Assignment: Reproduce the listing word for word, leaving every picture behind.
----------
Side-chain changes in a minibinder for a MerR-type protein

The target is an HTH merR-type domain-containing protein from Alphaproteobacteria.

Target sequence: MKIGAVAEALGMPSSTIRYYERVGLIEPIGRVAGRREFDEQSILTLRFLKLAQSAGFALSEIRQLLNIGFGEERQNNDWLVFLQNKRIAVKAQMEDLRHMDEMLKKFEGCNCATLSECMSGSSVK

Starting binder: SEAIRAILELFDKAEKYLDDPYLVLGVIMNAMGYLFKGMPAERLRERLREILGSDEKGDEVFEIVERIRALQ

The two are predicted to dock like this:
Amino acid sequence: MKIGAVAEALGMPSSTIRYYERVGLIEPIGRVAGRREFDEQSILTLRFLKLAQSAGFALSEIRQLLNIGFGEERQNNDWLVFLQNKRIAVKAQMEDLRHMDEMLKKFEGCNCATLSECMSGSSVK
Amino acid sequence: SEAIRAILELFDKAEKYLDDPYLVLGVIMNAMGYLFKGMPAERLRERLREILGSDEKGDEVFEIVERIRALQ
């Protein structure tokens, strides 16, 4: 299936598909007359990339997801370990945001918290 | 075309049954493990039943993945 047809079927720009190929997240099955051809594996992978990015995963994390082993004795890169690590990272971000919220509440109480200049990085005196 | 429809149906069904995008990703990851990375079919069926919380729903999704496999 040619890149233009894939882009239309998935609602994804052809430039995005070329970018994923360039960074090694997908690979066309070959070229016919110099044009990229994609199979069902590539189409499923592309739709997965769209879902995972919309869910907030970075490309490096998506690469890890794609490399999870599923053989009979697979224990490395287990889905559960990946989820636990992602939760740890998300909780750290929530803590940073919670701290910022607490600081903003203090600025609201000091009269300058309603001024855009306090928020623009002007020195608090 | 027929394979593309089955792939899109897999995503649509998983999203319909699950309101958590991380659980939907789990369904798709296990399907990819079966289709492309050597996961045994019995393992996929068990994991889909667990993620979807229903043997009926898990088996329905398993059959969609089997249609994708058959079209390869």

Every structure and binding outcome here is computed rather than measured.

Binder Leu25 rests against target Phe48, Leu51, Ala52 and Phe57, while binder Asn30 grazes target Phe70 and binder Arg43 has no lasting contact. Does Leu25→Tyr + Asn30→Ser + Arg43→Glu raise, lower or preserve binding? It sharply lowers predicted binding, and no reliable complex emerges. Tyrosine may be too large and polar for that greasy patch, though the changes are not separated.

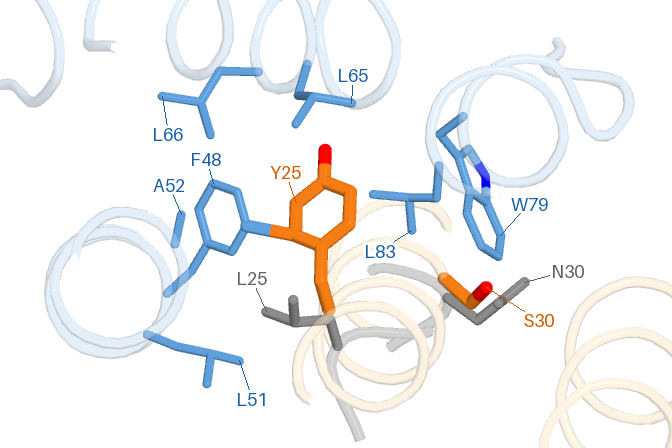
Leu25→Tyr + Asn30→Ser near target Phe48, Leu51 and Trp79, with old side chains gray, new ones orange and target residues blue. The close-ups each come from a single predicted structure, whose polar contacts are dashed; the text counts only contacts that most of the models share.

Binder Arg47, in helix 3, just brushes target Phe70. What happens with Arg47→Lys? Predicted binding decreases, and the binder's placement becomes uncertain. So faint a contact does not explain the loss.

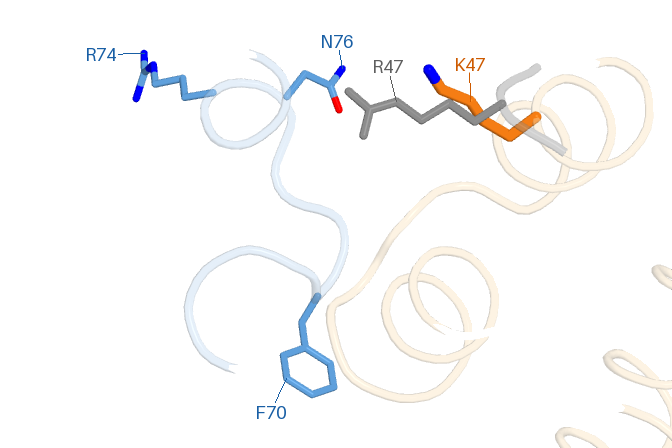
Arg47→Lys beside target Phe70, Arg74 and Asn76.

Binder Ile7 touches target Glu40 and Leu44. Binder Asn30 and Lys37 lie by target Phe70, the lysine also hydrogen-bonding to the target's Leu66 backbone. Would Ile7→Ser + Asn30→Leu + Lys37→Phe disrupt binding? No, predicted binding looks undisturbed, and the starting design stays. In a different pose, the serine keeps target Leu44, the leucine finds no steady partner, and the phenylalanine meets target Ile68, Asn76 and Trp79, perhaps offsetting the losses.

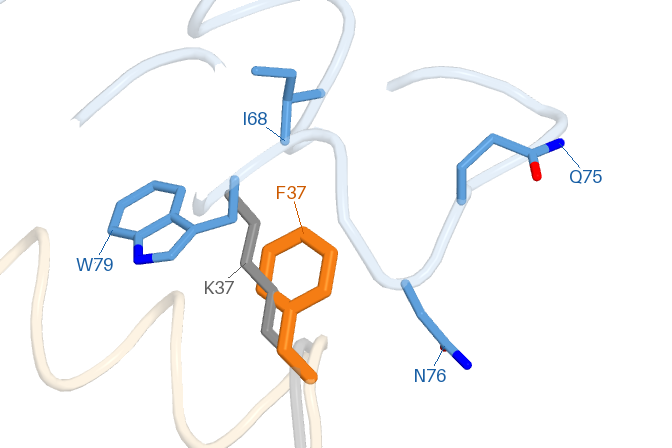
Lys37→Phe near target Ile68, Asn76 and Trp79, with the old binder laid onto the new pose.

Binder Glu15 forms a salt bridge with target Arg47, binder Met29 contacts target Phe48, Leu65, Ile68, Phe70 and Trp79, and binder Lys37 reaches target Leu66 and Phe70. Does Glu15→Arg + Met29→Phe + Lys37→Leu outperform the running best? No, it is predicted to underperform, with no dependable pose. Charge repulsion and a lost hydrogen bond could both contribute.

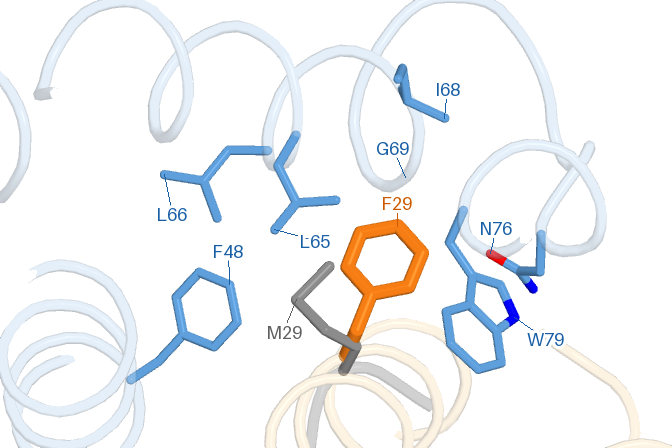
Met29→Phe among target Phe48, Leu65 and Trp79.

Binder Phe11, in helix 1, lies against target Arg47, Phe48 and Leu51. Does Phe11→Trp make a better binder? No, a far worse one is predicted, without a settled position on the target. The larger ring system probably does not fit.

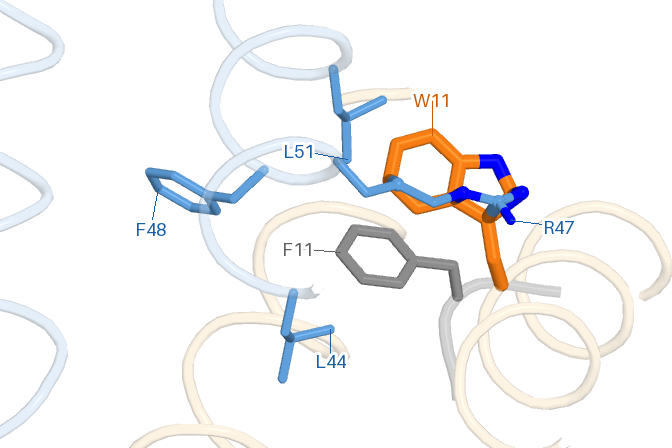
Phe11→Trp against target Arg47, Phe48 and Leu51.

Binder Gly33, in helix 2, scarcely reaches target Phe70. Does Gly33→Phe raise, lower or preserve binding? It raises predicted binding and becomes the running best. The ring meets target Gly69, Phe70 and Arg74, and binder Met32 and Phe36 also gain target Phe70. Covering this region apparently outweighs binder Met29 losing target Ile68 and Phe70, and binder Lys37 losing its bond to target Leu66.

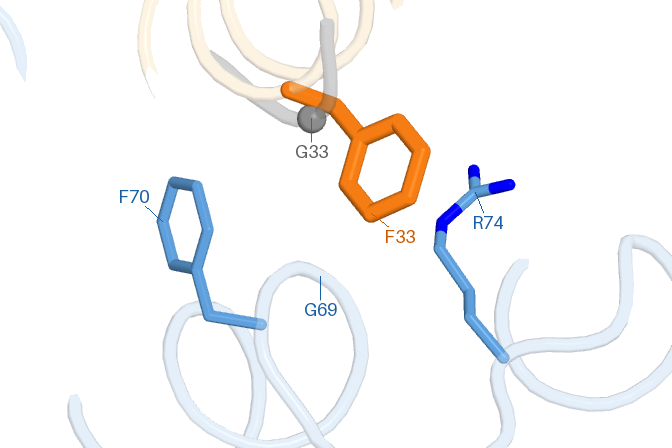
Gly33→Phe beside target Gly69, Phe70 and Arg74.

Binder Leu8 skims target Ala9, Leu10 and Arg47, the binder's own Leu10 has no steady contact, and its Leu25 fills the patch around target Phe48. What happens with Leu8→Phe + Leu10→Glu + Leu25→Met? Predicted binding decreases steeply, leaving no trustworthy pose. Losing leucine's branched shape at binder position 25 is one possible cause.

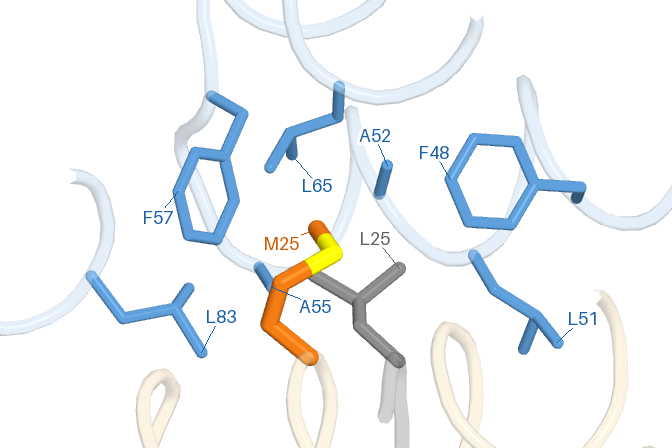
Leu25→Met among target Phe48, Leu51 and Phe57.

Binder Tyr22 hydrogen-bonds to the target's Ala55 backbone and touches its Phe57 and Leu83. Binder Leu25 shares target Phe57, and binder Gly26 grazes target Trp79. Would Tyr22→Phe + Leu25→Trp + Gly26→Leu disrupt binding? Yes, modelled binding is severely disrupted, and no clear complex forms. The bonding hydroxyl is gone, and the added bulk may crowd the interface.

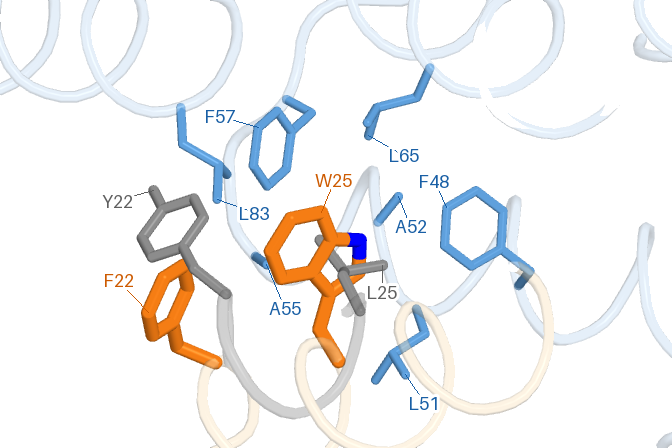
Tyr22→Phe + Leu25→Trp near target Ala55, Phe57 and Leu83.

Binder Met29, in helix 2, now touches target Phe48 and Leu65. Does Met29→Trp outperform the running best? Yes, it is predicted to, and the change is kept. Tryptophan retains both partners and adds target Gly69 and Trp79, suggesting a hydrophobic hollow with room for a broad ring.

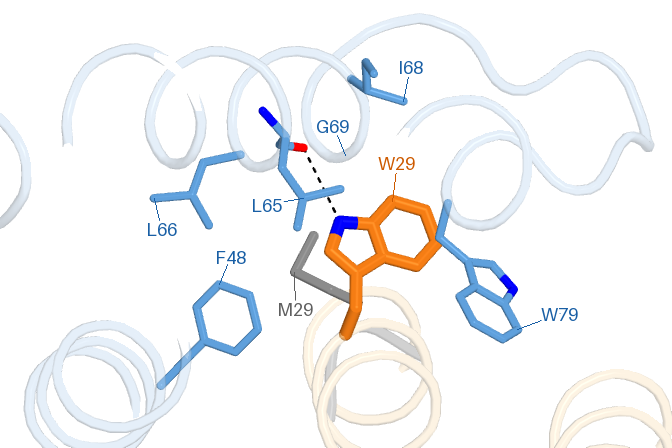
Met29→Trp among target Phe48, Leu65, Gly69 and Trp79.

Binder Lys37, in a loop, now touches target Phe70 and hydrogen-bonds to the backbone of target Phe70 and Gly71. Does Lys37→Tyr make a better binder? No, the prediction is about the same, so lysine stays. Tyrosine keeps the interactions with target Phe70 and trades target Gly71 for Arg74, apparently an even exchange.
----------
Result for this exercise:
Side-chain changes in a minibinder for a MerR-type protein

The target is an HTH merR-type domain-containing protein from Alphaproteobacteria.

Target sequence: MKIGAVAEALGMPSSTIRYYERVGLIEPIGRVAGRREFDEQSILTLRFLKLAQSAGFALSEIRQLLNIGFGEERQNNDWLVFLQNKRIAVKAQMEDLRHMDEMLKKFEGCNCATLSECMSGSSVK

Starting binder: SEAIRAILELFDKAEKYLDDPYLVLGVIMNAMGYLFKGMPAERLRERLREILGSDEKGDEVFEIVERIRALQ

The two are predicted to dock like this:
Amino acid sequence: MKIGAVAEALGMPSSTIRYYERVGLIEPIGRVAGRREFDEQSILTLRFLKLAQSAGFALSEIRQLLNIGFGEERQNNDWLVFLQNKRIAVKAQMEDLRHMDEMLKKFEGCNCATLSECMSGSSVK
Amino acid sequence: SEAIRAILELFDKAEKYLDDPYLVLGVIMNAMGYLFKGMPAERLRERLREILGSDEKGDEVFEIVERIRALQ
């Protein structure tokens, strides 16, 4: 299936598909007359990339997801370990945001918290 | 075309049954493990039943993945 047809079927720009190929997240099955051809594996992978990015995963994390082993004795890169690590990272971000919220509440109480200049990085005196 | 429809149906069904995008990703990851990375079919069926919380729903999704496999 040619890149233009894939882009239309998935609602994804052809430039995005070329970018994923360039960074090694997908690979066309070959070229016919110099044009990229994609199979069902590539189409499923592309739709997965769209879902995972919309869910907030970075490309490096998506690469890890794609490399999870599923053989009979697979224990490395287990889905559960990946989820636990992602939760740890998300909780750290929530803590940073919670701290910022607490600081903003203090600025609201000091009269300058309603001024855009306090928020623009002007020195608090 | 027929394979593309089955792939899109897999995503649509998983999203319909699950309101958590991380659980939907789990369904798709296990399907990819079966289709492309050597996961045994019995393992996929068990994991889909667990993620979807229903043997009926898990088996329905398993059959969609089997249609994708058959079209390869």

Every structure and binding outcome here is computed rather than measured.

Binder Leu25 rests against target Phe48, Leu51, Ala52 and Phe57, while binder Asn30 grazes target Phe70 and binder Arg43 has no lasting contact. Does Leu25→Tyr + Asn30→Ser + Arg43→Glu raise, lower or preserve binding? It sharply lowers predicted binding, and no reliable complex emerges. Tyrosine may be too large and polar for that greasy patch, though the changes are not separated.

Leu25→Tyr + Asn30→Ser near target Phe48, Leu51 and Trp79, with old side chains gray, new ones orange and target residues blue. The close-ups each come from a single predicted structure, whose polar contacts are dashed; the text counts only contacts that most of the models share.

Binder Arg47, in helix 3, just brushes target Phe70. What happens with Arg47→Lys? Predicted binding decreases, and the binder's placement becomes uncertain. So faint a contact does not explain the loss.

Arg47→Lys beside target Phe70, Arg74 and Asn76.

Binder Ile7 touches target Glu40 and Leu44. Binder Asn30 and Lys37 lie by target Phe70, the lysine also hydrogen-bonding to the target's Leu66 backbone. Would Ile7→Ser + Asn30→Leu + Lys37→Phe disrupt binding? No, predicted binding looks undisturbed, and the starting design stays. In a different pose, the serine keeps target Leu44, the leucine finds no steady partner, and the phenylalanine meets target Ile68, Asn76 and Trp79, perhaps offsetting the losses.

Lys37→Phe near target Ile68, Asn76 and Trp79, with the old binder laid onto the new pose.

Binder Glu15 forms a salt bridge with target Arg47, binder Met29 contacts target Phe48, Leu65, Ile68, Phe70 and Trp79, and binder Lys37 reaches target Leu66 and Phe70. Does Glu15→Arg + Met29→Phe + Lys37→Leu outperform the running best? No, it is predicted to underperform, with no dependable pose. Charge repulsion and a lost hydrogen bond could both contribute.

Met29→Phe among target Phe48, Leu65 and Trp79.

Binder Phe11, in helix 1, lies against target Arg47, Phe48 and Leu51. Does Phe11→Trp make a better binder? No, a far worse one is predicted, without a settled position on the target. The larger ring system probably does not fit.

Phe11→Trp against target Arg47, Phe48 and Leu51.

Binder Gly33, in helix 2, scarcely reaches target Phe70. Does Gly33→Phe raise, lower or preserve binding? It raises predicted binding and becomes the running best. The ring meets target Gly69, Phe70 and Arg74, and binder Met32 and Phe36 also gain target Phe70. Covering this region apparently outweighs binder Met29 losing target Ile68 and Phe70, and binder Lys37 losing its bond to target Leu66.

Gly33→Phe beside target Gly69, Phe70 and Arg74.

Binder Leu8 skims target Ala9, Leu10 and Arg47, the binder's own Leu10 has no steady contact, and its Leu25 fills the patch around target Phe48. What happens with Leu8→Phe + Leu10→Glu + Leu25→Met? Predicted binding decreases steeply, leaving no trustworthy pose. Losing leucine's branched shape at binder position 25 is one possible cause.

Leu25→Met among target Phe48, Leu51 and Phe57.

Binder Tyr22 hydrogen-bonds to the target's Ala55 backbone and touches its Phe57 and Leu83. Binder Leu25 shares target Phe57, and binder Gly26 grazes target Trp79. Would Tyr22→Phe + Leu25→Trp + Gly26→Leu disrupt binding? Yes, modelled binding is severely disrupted, and no clear complex forms. The bonding hydroxyl is gone, and the added bulk may crowd the interface.

Tyr22→Phe + Leu25→Trp near target Ala55, Phe57 and Leu83.

Binder Met29, in helix 2, now touches target Phe48 and Leu65. Does Met29→Trp outperform the running best? Yes, it is predicted to, and the change is kept. Tryptophan retains both partners and adds target Gly69 and Trp79, suggesting a hydrophobic hollow with room for a broad ring.

Met29→Trp among target Phe48, Leu65, Gly69 and Trp79.

Binder Lys37, in a loop, now touches target Phe70 and hydrogen-bonds to the backbone of target Phe70 and Gly71. Does Lys37→Tyr make a better binder? No, the prediction is about the same, so lysine stays. Tyrosine keeps the interactions with target Phe70 and trades target Gly71 for Arg74, apparently an even exchange.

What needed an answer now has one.